In many states, breaking a law such as the seatbelt requirement constitutes negligence per se. Negligence per se means that the individual is negligent without needing any further proof beyond the fact that he or she broke a law. Breaking the law by not wearing a seatbelt, resulting in injuries that likely would not have happened or been as serious if the victim obeyed the law, could qualify as negligence per se in many states. This could impact the victim’s ability to recover. In Alabama, however, the contributory negligence law has an important seatbelt exception.
Alabama Contributory Negligence Laws
Alabama is currently the only state that completely bars a car accident victim from recovery if he or she was even partially at fault for the crash. Contributory negligence laws are strict, and state that the plaintiff can’t recover damages at all if the courts find him or her just 1% responsible for the accident or injuries. In contrast, most other states obey some type of comparative negligence law, in which the victim can still recover at least partial damages. Luckily, the law has some exceptions, including one regarding lack of seatbelt wearing.
The Seatbelt Exception
Alabama Code Section 32-5B-7 specifically states that the “failure to wear a safety belt…shall not be considered evidence of contributory negligence.” This means the defense in a personal injury case cannot try to pin any contributory negligence on the plaintiff on the basis that he or she was not wearing a seatbelt. Even if the victim suffered serious head, brain, or spinal cord injuries that would not have happened had he/she been using a seatbelt, the defense cannot use it as evidence of this type.
This section of the law also states failing to wear a seatbelt “shall not limit the liability of an insurer.” In other words, your insurance company cannot offer you a smaller settlement because you weren’t wearing your seatbelt. If an insurance claims adjuster tries to bring up your lack of seatbelt wearing (or even asks whether or not you were wearing one), politely decline to respond until you’ve spoken to an attorney. The insurance company is likely trying to take advantage of you to offer a smaller settlement award.

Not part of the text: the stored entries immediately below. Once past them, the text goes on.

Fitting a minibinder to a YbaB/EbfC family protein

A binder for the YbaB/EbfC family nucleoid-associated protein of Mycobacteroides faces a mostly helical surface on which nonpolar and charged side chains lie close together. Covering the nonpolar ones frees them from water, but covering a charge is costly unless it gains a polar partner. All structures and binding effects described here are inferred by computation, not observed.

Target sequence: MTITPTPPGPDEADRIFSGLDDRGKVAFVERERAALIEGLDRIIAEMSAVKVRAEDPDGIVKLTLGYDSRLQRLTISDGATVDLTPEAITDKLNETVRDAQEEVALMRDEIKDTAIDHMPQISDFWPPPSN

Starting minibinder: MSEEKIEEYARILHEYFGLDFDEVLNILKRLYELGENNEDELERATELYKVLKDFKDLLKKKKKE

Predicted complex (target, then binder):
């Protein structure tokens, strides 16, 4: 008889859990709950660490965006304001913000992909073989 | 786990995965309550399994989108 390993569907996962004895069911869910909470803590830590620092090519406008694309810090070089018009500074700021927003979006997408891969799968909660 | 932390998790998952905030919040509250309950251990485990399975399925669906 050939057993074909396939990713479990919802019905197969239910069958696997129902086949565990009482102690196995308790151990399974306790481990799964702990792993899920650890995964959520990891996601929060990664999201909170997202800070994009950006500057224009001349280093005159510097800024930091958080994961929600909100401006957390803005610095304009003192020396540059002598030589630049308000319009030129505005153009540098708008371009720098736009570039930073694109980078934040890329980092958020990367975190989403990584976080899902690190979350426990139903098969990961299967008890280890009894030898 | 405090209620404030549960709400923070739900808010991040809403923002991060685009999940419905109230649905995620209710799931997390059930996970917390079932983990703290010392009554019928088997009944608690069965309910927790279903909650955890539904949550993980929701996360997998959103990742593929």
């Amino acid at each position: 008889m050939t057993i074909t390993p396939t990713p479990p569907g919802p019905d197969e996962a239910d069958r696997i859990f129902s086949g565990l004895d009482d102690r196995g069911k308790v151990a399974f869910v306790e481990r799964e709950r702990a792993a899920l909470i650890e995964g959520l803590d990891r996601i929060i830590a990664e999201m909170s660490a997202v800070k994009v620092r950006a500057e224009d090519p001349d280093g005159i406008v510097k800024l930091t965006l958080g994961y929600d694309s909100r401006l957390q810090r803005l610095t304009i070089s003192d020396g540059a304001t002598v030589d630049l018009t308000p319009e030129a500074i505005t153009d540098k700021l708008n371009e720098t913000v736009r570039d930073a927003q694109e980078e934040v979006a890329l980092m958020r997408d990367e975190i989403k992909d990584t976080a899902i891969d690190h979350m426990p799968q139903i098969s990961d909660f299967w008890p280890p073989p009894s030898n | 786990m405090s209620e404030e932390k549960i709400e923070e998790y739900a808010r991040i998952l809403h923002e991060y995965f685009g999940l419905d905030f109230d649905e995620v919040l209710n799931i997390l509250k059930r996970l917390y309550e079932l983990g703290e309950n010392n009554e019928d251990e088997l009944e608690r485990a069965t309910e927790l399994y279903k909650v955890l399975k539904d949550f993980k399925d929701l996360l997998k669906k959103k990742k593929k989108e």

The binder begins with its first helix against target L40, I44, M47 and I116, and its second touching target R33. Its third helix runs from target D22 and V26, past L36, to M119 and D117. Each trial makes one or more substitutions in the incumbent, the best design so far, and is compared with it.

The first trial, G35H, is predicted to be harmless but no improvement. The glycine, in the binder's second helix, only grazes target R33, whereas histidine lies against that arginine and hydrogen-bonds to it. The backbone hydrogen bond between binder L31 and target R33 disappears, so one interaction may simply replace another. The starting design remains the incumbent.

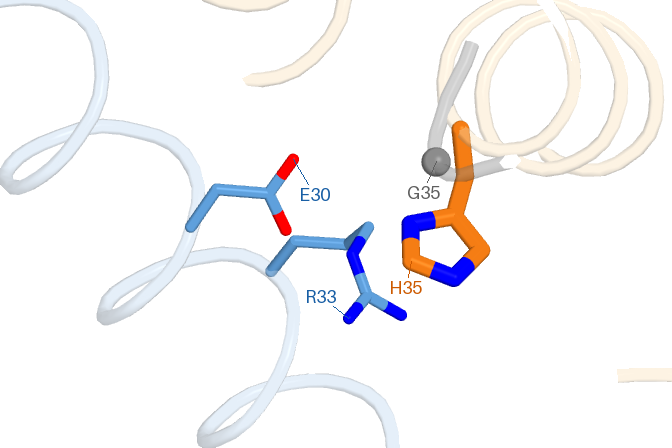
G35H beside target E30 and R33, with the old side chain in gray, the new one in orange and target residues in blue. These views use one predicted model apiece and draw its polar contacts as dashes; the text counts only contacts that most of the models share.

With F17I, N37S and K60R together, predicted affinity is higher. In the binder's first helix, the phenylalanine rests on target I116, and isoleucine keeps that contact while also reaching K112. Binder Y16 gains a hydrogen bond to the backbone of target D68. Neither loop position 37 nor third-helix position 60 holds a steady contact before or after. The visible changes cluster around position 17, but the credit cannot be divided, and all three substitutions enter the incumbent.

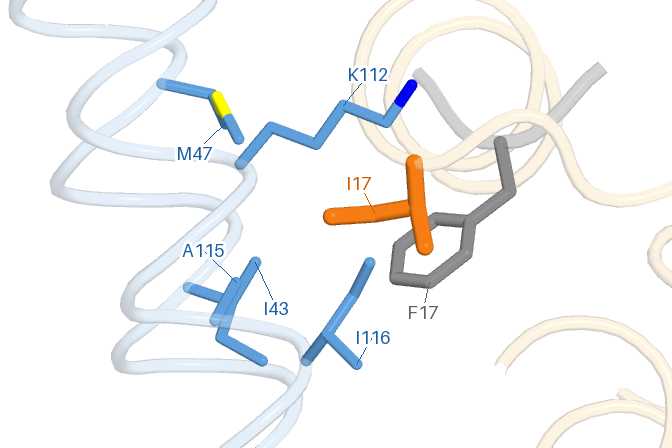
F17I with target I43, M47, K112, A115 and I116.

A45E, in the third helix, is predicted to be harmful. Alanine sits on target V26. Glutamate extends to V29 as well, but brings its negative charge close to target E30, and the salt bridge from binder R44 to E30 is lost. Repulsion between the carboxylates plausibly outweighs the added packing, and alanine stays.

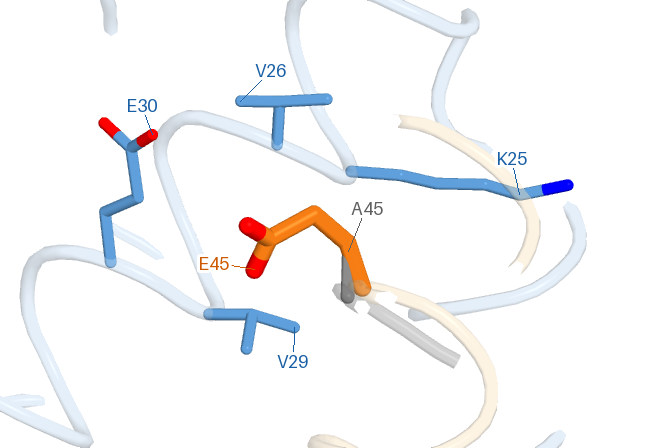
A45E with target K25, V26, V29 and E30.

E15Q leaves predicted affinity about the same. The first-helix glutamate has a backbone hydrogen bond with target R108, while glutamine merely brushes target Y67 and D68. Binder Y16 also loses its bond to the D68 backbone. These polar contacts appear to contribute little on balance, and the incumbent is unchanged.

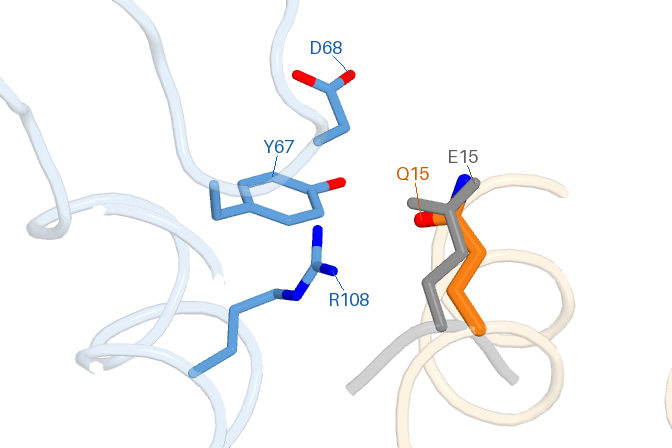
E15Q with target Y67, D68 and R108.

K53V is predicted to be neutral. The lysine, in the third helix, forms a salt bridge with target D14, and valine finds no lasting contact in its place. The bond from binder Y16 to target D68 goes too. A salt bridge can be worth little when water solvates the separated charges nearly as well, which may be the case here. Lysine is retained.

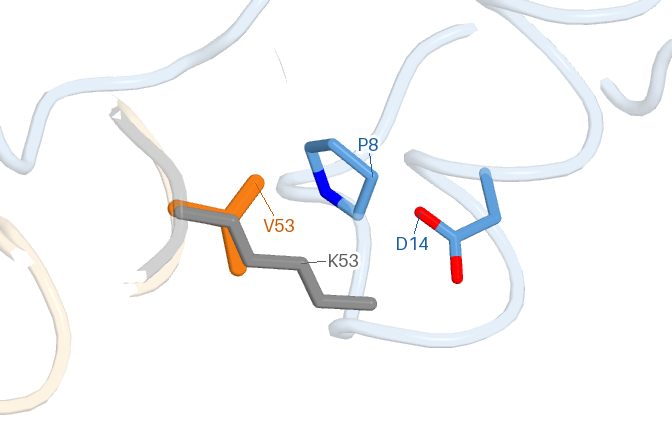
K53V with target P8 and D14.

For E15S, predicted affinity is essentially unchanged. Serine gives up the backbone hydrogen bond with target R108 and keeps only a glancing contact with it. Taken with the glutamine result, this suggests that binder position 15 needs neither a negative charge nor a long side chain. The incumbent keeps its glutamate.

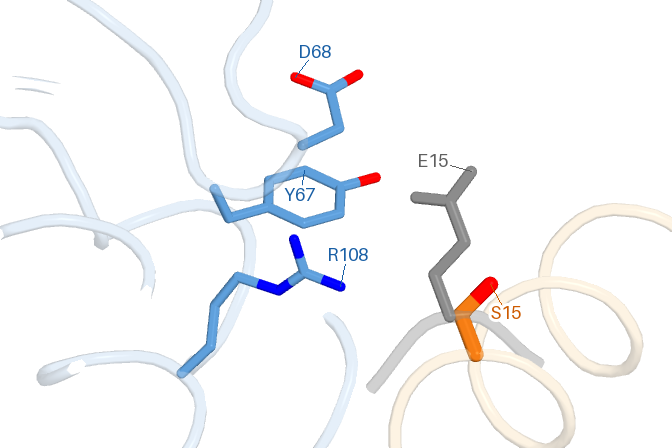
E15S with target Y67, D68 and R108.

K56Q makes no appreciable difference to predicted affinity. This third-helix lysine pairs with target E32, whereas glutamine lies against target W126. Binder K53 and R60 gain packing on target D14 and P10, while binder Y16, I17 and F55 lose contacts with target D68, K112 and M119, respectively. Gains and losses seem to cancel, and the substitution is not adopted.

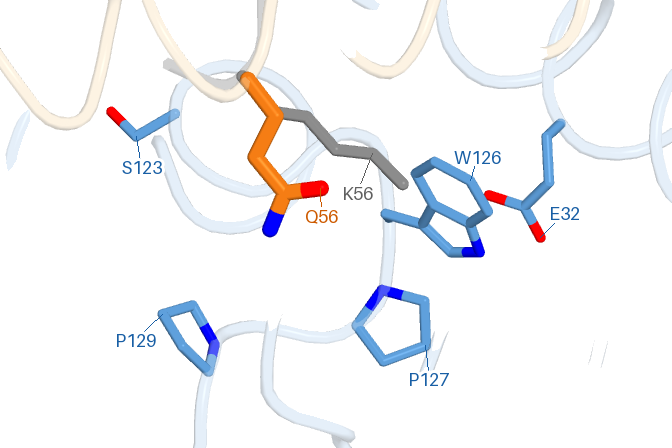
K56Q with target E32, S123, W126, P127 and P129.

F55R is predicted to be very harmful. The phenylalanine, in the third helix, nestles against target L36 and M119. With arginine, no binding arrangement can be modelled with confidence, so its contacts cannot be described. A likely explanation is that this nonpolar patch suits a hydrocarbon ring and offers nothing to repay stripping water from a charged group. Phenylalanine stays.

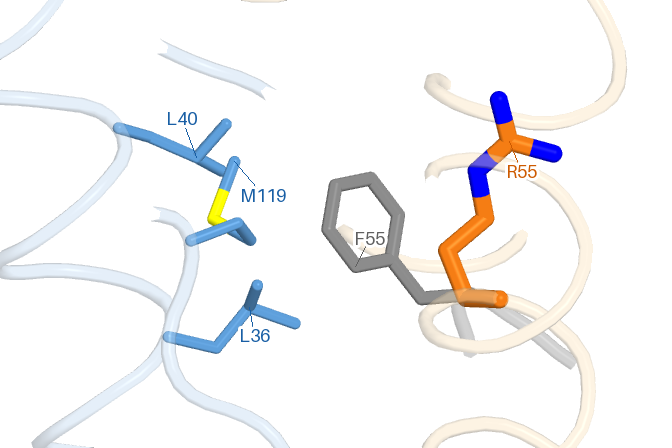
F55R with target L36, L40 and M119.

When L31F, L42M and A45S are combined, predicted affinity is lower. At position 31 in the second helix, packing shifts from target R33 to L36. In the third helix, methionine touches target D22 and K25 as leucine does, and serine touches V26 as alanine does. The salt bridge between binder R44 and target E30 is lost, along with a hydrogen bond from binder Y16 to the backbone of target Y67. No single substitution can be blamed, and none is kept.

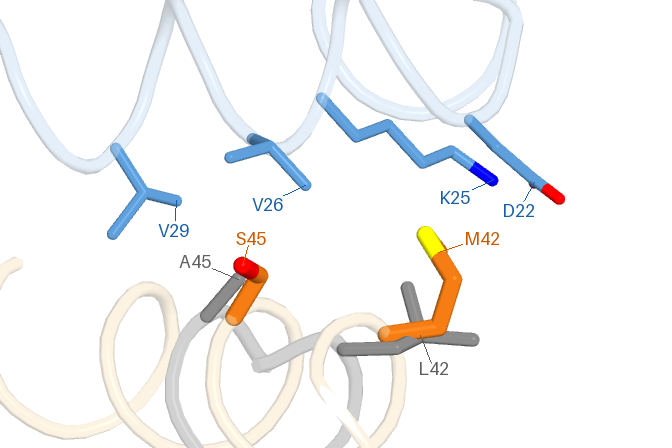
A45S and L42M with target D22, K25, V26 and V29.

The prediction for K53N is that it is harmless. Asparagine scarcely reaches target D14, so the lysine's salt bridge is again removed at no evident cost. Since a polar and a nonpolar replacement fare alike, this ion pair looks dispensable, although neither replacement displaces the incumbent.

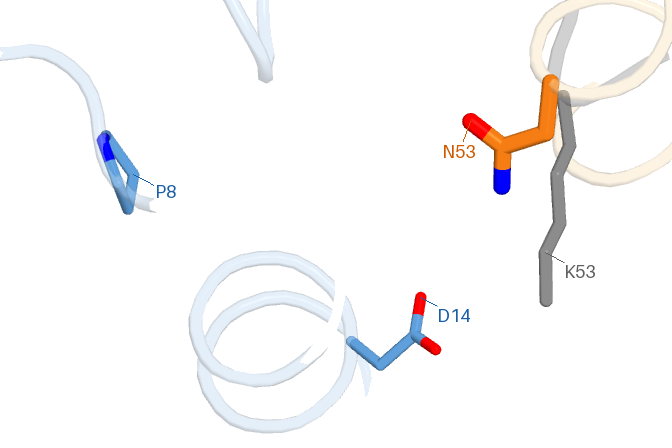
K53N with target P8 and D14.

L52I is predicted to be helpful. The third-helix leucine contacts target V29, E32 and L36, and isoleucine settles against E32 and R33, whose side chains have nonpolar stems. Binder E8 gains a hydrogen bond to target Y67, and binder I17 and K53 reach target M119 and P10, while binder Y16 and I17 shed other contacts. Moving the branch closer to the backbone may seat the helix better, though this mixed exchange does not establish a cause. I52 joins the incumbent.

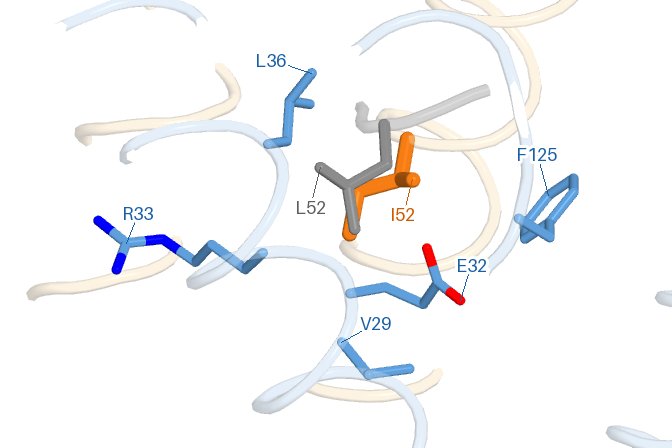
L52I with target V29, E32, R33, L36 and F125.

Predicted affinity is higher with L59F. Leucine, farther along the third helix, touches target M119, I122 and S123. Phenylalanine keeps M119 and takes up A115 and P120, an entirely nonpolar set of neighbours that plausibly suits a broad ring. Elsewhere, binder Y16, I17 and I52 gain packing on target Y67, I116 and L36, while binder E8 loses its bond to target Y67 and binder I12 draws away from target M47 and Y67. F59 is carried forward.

The Alabama Department of Public Safety also cannot issue a conviction for lack of seatbelt wearing on your driving record if you weren’t buckled up in an accident. If you weren’t wearing a seatbelt in your recent Alabama car accident, don’t worry. Thanks to the exception in the Alabama Code, this won’t impact your ability to recover damages. You may still, however, want to talk to an attorney about your crash to make sure you’re getting the recovery you deserve.